## DATA EXTRACT:
____________________
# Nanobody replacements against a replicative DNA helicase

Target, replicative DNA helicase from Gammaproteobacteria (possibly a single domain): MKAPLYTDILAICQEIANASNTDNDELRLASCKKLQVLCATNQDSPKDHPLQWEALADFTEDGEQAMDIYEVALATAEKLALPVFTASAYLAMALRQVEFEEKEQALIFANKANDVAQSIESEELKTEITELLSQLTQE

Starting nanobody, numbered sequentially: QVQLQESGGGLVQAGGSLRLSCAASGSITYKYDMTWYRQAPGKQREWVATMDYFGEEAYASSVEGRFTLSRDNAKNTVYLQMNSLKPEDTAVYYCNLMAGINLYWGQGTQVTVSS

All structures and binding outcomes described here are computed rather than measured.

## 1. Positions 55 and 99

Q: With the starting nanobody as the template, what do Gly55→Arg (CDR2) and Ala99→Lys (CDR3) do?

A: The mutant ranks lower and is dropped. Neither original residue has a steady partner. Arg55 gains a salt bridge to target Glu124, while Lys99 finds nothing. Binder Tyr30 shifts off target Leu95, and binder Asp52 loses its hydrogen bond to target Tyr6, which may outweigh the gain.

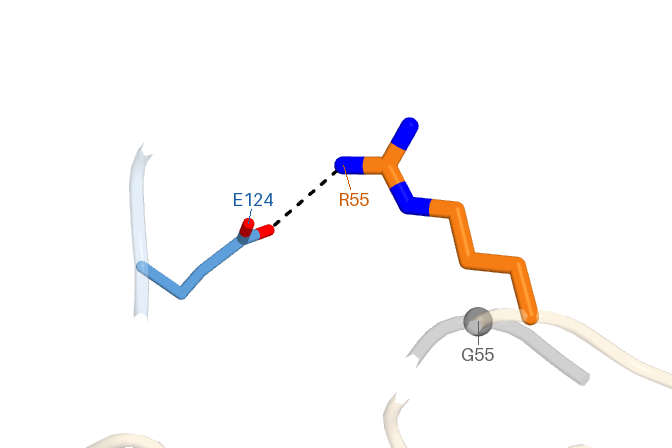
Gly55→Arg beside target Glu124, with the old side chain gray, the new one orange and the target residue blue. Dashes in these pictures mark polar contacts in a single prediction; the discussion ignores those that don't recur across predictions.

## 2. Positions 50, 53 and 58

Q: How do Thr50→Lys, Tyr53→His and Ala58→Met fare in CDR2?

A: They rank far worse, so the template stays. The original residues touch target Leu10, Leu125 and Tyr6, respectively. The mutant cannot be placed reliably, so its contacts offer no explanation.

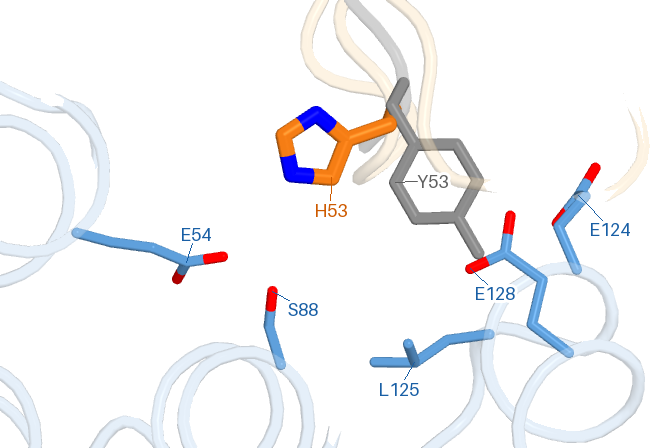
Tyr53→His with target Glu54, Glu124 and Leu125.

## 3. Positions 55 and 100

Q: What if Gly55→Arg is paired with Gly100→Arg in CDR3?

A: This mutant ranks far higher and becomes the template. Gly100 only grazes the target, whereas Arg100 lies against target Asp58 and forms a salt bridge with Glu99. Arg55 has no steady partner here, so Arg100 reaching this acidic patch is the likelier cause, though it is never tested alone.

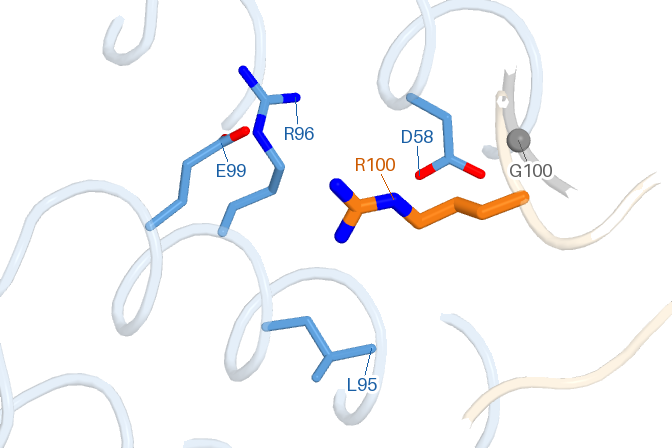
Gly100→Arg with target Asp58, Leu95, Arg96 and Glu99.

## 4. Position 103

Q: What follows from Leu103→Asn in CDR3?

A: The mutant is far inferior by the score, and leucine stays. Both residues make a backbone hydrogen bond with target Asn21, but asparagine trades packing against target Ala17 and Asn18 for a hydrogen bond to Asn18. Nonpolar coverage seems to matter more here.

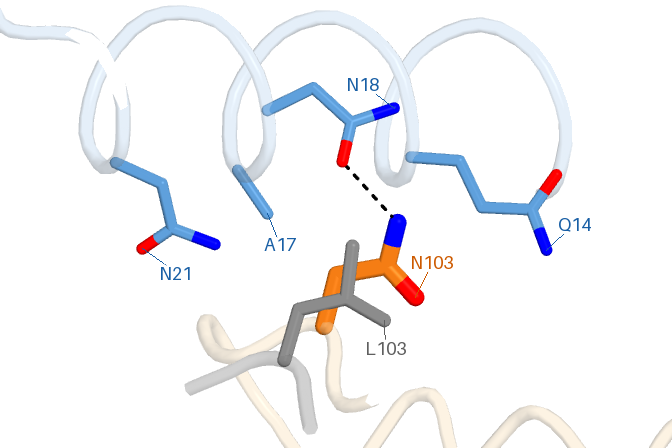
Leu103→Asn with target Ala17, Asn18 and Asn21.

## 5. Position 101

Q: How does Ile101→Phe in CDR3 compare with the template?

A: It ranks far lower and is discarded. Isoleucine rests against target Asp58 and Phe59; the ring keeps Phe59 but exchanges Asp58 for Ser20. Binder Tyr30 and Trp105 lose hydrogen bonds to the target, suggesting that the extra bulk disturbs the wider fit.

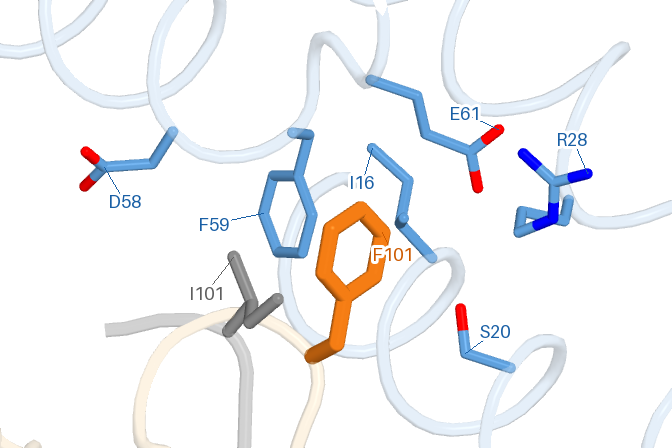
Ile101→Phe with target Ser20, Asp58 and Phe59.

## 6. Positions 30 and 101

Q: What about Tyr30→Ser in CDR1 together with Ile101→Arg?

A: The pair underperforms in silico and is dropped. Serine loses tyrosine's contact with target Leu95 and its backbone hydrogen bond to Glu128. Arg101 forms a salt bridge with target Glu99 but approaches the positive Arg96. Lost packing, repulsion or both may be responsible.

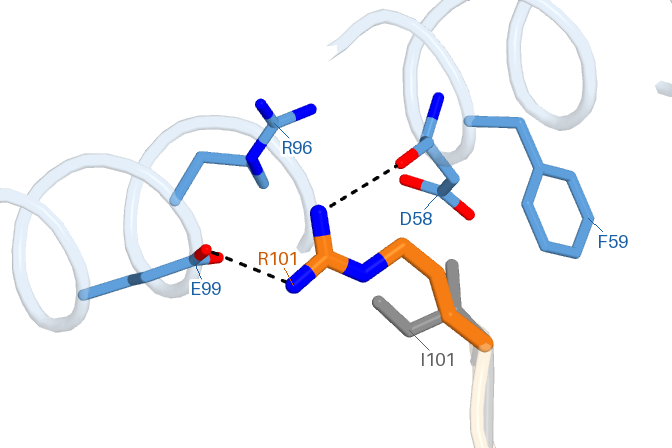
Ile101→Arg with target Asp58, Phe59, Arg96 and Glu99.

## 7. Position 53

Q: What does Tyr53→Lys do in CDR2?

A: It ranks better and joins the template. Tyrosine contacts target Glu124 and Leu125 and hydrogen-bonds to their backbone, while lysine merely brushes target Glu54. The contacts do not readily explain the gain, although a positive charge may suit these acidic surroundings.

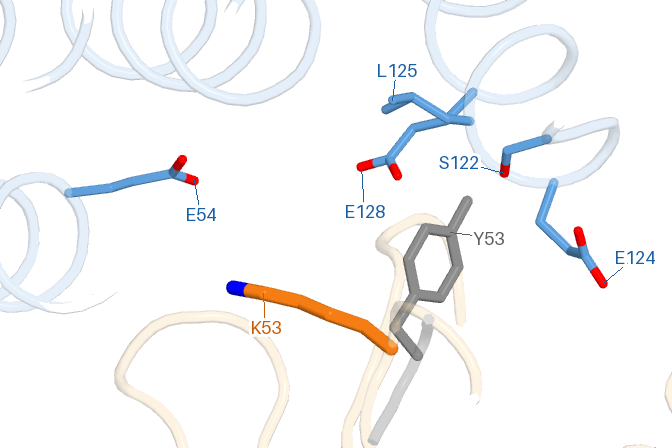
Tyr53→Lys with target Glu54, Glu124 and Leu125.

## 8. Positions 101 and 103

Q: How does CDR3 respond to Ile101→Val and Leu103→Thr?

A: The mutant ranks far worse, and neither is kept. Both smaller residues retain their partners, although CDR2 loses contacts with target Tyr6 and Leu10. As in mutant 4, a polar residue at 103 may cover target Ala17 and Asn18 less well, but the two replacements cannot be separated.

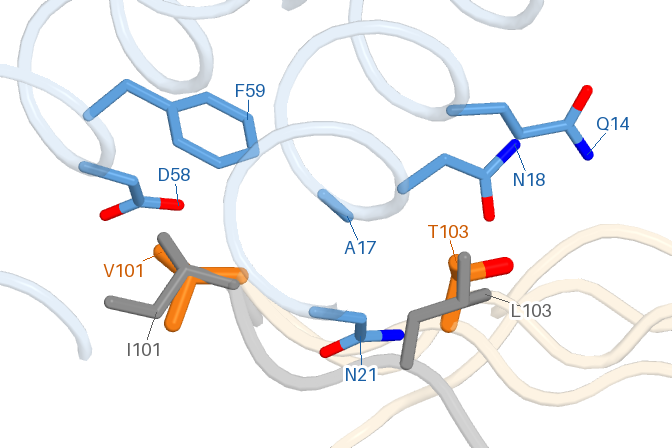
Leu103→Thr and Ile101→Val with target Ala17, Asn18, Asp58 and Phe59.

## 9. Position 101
____________________
## WORK INSTRUCTION:
Your answer should consist solely of the lines above from the line with "All structures and" to the line with "Q: With the", both included, reproduced exactly.

## OUTPUT:
All structures and binding outcomes described here are computed rather than measured.

## 1. Positions 55 and 99

Q: With the starting nanobody as the template, what do Gly55→Arg (CDR2) and Ala99→Lys (CDR3) do?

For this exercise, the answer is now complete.